(Saved entries)
★ ★ ★ ★ ★ ★ ★

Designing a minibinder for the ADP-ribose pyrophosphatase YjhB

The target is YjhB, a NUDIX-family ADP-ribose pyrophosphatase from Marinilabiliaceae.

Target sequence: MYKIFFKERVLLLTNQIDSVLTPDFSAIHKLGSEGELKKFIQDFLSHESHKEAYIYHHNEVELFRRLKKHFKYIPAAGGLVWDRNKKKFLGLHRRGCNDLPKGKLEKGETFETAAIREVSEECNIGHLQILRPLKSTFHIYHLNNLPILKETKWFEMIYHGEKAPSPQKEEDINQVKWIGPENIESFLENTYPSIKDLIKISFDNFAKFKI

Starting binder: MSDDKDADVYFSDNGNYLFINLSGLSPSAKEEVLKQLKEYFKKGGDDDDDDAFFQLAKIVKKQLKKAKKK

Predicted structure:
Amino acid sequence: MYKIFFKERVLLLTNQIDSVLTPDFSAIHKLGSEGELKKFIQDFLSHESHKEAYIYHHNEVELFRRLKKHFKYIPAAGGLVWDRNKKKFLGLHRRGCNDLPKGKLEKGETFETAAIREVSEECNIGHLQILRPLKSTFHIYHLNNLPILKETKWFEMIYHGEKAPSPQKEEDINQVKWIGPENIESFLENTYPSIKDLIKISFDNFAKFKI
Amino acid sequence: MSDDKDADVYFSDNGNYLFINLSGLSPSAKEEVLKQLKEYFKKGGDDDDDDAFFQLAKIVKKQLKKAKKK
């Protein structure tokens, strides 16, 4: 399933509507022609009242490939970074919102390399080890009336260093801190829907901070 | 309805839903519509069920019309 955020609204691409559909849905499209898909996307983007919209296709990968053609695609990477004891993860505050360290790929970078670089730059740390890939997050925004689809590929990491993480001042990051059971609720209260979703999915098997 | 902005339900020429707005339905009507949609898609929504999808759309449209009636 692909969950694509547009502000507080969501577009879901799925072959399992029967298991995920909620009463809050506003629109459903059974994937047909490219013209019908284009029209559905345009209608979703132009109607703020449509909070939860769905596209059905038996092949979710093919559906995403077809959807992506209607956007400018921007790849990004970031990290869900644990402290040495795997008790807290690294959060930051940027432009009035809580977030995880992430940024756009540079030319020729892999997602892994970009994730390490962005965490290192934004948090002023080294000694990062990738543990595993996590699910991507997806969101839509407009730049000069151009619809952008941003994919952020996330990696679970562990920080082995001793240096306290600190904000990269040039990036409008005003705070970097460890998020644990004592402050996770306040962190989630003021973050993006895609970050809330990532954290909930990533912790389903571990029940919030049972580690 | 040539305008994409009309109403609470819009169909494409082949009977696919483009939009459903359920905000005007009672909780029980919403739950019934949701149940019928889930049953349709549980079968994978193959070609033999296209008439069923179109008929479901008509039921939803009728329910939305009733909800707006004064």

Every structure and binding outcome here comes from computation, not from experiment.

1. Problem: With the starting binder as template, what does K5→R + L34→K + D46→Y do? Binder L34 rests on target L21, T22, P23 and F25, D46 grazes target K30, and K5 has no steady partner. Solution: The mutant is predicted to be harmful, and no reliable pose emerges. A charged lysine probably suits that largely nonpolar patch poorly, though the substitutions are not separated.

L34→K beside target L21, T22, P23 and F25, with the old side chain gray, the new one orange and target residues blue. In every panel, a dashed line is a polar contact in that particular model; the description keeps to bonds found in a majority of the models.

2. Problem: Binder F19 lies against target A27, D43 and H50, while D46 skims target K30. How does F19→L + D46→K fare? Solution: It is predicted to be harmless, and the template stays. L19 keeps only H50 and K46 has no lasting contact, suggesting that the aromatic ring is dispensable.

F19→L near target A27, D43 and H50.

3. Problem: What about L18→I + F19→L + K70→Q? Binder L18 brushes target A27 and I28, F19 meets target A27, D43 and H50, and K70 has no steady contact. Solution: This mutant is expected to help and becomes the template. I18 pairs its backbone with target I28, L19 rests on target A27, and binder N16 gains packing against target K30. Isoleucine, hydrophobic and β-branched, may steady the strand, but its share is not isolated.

★ ★ ★ ★ ★ ★ ★

> _Prompt_
The answer must consist of all the entries, copied exactly.

> _Output for this task_
Designing a minibinder for the ADP-ribose pyrophosphatase YjhB

The target is YjhB, a NUDIX-family ADP-ribose pyrophosphatase from Marinilabiliaceae.

Target sequence: MYKIFFKERVLLLTNQIDSVLTPDFSAIHKLGSEGELKKFIQDFLSHESHKEAYIYHHNEVELFRRLKKHFKYIPAAGGLVWDRNKKKFLGLHRRGCNDLPKGKLEKGETFETAAIREVSEECNIGHLQILRPLKSTFHIYHLNNLPILKETKWFEMIYHGEKAPSPQKEEDINQVKWIGPENIESFLENTYPSIKDLIKISFDNFAKFKI

Starting binder: MSDDKDADVYFSDNGNYLFINLSGLSPSAKEEVLKQLKEYFKKGGDDDDDDAFFQLAKIVKKQLKKAKKK

Predicted structure:
Amino acid sequence: MYKIFFKERVLLLTNQIDSVLTPDFSAIHKLGSEGELKKFIQDFLSHESHKEAYIYHHNEVELFRRLKKHFKYIPAAGGLVWDRNKKKFLGLHRRGCNDLPKGKLEKGETFETAAIREVSEECNIGHLQILRPLKSTFHIYHLNNLPILKETKWFEMIYHGEKAPSPQKEEDINQVKWIGPENIESFLENTYPSIKDLIKISFDNFAKFKI
Amino acid sequence: MSDDKDADVYFSDNGNYLFINLSGLSPSAKEEVLKQLKEYFKKGGDDDDDDAFFQLAKIVKKQLKKAKKK
């Protein structure tokens, strides 16, 4: 399933509507022609009242490939970074919102390399080890009336260093801190829907901070 | 309805839903519509069920019309 955020609204691409559909849905499209898909996307983007919209296709990968053609695609990477004891993860505050360290790929970078670089730059740390890939997050925004689809590929990491993480001042990051059971609720209260979703999915098997 | 902005339900020429707005339905009507949609898609929504999808759309449209009636 692909969950694509547009502000507080969501577009879901799925072959399992029967298991995920909620009463809050506003629109459903059974994937047909490219013209019908284009029209559905345009209608979703132009109607703020449509909070939860769905596209059905038996092949979710093919559906995403077809959807992506209607956007400018921007790849990004970031990290869900644990402290040495795997008790807290690294959060930051940027432009009035809580977030995880992430940024756009540079030319020729892999997602892994970009994730390490962005965490290192934004948090002023080294000694990062990738543990595993996590699910991507997806969101839509407009730049000069151009619809952008941003994919952020996330990696679970562990920080082995001793240096306290600190904000990269040039990036409008005003705070970097460890998020644990004592402050996770306040962190989630003021973050993006895609970050809330990532954290909930990533912790389903571990029940919030049972580690 | 040539305008994409009309109403609470819009169909494409082949009977696919483009939009459903359920905000005007009672909780029980919403739950019934949701149940019928889930049953349709549980079968994978193959070609033999296209008439069923179109008929479901008509039921939803009728329910939305009733909800707006004064």

Every structure and binding outcome here comes from computation, not from experiment.

1. Problem: With the starting binder as template, what does K5→R + L34→K + D46→Y do? Binder L34 rests on target L21, T22, P23 and F25, D46 grazes target K30, and K5 has no steady partner. Solution: The mutant is predicted to be harmful, and no reliable pose emerges. A charged lysine probably suits that largely nonpolar patch poorly, though the substitutions are not separated.

L34→K beside target L21, T22, P23 and F25, with the old side chain gray, the new one orange and target residues blue. In every panel, a dashed line is a polar contact in that particular model; the description keeps to bonds found in a majority of the models.

2. Problem: Binder F19 lies against target A27, D43 and H50, while D46 skims target K30. How does F19→L + D46→K fare? Solution: It is predicted to be harmless, and the template stays. L19 keeps only H50 and K46 has no lasting contact, suggesting that the aromatic ring is dispensable.

F19→L near target A27, D43 and H50.

3. Problem: What about L18→I + F19→L + K70→Q? Binder L18 brushes target A27 and I28, F19 meets target A27, D43 and H50, and K70 has no steady contact. Solution: This mutant is expected to help and becomes the template. I18 pairs its backbone with target I28, L19 rests on target A27, and binder N16 gains packing against target K30. Isoleucine, hydrophobic and β-branched, may steady the strand, but its share is not isolated.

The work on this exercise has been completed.